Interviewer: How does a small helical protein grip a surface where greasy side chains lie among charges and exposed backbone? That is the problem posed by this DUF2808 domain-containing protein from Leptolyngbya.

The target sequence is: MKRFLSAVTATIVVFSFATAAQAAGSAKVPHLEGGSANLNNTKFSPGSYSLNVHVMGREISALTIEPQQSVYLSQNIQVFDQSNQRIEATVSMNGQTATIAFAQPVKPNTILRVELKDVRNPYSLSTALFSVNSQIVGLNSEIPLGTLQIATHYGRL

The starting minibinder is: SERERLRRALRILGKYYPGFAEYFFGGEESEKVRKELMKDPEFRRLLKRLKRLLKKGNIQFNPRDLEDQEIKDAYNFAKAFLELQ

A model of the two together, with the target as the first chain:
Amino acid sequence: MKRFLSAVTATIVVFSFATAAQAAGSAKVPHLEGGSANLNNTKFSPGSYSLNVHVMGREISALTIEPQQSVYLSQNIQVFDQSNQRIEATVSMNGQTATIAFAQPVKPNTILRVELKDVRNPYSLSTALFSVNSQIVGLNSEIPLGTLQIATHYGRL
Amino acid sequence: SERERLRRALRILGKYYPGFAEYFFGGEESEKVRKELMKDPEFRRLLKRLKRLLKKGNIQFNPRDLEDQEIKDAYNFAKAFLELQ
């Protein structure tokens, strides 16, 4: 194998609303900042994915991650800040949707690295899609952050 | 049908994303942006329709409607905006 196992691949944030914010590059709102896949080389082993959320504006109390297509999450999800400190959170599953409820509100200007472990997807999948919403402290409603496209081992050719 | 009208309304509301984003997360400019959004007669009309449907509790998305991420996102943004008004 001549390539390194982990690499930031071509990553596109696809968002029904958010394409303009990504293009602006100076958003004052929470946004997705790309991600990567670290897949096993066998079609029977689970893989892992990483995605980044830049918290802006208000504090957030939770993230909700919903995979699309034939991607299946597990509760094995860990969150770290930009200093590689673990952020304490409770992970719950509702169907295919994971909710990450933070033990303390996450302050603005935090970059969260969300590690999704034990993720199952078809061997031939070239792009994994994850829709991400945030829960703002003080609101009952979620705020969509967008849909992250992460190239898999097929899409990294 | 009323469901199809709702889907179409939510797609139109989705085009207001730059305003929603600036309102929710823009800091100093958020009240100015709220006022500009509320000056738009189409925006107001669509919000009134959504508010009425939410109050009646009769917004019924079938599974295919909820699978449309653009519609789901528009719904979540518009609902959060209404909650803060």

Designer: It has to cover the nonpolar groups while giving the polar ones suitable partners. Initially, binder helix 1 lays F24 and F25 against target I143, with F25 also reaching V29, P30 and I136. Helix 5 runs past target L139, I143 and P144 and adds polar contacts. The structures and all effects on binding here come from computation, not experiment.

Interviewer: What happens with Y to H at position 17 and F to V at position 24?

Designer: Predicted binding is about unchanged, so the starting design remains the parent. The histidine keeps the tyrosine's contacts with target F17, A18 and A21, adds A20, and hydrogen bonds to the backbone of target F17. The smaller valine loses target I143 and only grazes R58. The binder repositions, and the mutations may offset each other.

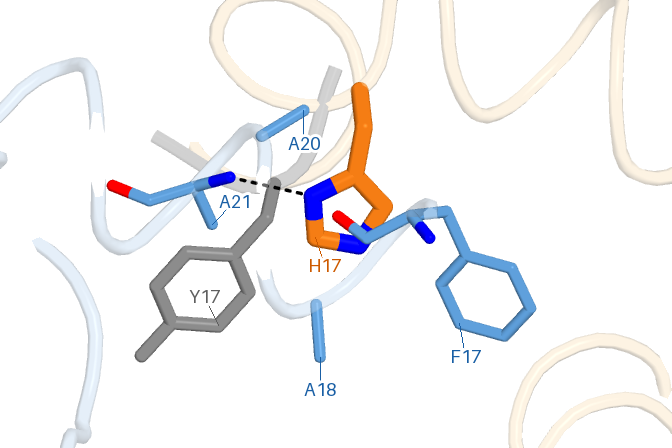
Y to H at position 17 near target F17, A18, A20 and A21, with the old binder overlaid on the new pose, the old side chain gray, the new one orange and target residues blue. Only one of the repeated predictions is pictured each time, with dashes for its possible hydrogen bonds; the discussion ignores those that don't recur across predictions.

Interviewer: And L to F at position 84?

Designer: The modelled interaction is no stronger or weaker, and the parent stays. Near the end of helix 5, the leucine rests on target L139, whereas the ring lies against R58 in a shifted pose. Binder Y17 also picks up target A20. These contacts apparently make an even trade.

...

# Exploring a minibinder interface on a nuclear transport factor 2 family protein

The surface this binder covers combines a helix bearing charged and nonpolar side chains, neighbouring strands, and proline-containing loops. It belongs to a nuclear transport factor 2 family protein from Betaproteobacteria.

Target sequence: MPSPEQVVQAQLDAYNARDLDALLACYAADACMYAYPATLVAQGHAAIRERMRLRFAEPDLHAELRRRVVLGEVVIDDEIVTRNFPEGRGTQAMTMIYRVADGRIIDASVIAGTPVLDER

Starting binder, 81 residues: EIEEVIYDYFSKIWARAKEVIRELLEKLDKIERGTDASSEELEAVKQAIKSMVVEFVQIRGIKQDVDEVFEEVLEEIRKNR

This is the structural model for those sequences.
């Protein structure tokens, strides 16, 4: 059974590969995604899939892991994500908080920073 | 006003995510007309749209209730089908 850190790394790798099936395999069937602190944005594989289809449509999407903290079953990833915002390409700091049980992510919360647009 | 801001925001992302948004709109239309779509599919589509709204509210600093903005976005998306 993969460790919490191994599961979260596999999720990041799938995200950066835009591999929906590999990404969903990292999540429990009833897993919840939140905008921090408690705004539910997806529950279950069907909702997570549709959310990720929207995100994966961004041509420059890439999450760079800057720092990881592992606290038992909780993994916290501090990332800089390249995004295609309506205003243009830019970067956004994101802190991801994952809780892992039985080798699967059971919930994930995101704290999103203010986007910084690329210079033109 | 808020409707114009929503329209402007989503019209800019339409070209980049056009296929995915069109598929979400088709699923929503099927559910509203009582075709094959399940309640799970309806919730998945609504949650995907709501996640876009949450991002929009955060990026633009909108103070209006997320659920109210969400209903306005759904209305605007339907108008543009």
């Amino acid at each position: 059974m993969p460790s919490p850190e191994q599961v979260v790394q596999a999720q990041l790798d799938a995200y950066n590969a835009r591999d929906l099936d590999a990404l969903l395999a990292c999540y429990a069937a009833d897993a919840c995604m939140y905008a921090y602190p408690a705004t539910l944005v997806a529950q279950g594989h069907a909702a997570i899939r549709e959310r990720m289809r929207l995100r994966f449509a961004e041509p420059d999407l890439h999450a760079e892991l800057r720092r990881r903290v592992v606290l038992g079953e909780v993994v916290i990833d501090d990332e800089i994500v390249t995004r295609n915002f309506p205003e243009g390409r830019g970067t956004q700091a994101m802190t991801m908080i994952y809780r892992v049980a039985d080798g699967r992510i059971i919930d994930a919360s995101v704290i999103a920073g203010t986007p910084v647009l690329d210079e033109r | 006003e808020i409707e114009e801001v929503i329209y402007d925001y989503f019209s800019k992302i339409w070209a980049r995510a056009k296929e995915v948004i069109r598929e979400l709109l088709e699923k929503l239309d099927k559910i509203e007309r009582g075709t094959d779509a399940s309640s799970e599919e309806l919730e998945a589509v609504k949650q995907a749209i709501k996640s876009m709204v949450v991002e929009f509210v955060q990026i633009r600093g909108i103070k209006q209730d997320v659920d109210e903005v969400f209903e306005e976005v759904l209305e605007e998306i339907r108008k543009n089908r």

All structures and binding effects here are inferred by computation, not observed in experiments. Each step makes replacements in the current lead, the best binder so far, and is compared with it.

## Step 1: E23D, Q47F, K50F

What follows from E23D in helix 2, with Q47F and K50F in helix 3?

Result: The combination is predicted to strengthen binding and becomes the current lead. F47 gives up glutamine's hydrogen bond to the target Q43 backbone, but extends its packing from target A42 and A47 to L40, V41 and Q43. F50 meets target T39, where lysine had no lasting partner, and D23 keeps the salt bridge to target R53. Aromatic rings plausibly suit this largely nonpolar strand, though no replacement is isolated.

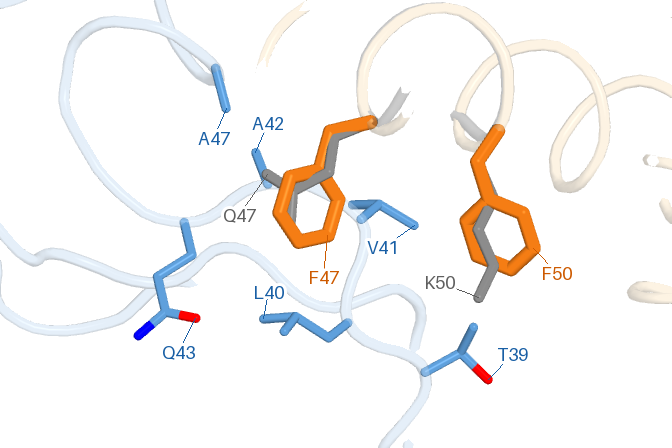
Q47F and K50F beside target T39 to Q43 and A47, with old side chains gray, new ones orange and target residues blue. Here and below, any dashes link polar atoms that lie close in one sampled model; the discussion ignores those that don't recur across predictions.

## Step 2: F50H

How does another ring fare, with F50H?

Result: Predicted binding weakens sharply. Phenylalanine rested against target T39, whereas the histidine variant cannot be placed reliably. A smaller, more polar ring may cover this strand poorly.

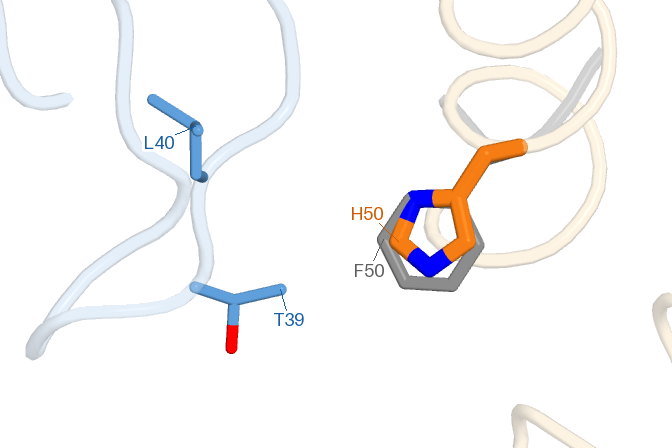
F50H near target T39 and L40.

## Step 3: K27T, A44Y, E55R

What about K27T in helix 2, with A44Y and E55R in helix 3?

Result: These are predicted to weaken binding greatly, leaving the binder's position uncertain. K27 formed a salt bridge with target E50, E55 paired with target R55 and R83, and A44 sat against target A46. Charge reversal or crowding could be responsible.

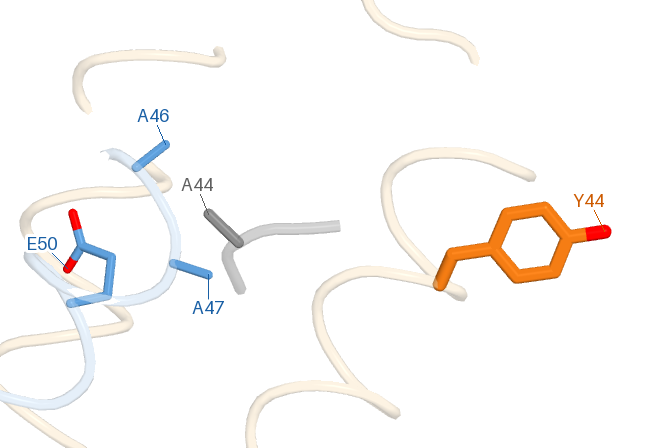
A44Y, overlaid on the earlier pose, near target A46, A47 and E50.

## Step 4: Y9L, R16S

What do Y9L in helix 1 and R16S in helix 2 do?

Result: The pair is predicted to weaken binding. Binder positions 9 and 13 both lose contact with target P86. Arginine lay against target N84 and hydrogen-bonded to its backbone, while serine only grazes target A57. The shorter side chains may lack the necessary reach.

HOW TO COMPLETE THIS TASK:
Reproduce verbatim only the segment of the listing bounded by the line containing "Y to H at position 17 near" and the line containing "Designer: The modelled", with both boundary lines included.

ANSWER AREA:
Y to H at position 17 near target F17, A18, A20 and A21, with the old binder overlaid on the new pose, the old side chain gray, the new one orange and target residues blue. Only one of the repeated predictions is pictured each time, with dashes for its possible hydrogen bonds; the discussion ignores those that don't recur across predictions.

Interviewer: And L to F at position 84?

Designer: The modelled interaction is no stronger or weaker, and the parent stays. Near the end of helix 5, the leucine rests on target L139, whereas the ring lies against R58 in a shifted pose. Binder Y17 also picks up target A20. These contacts apparently make an even trade.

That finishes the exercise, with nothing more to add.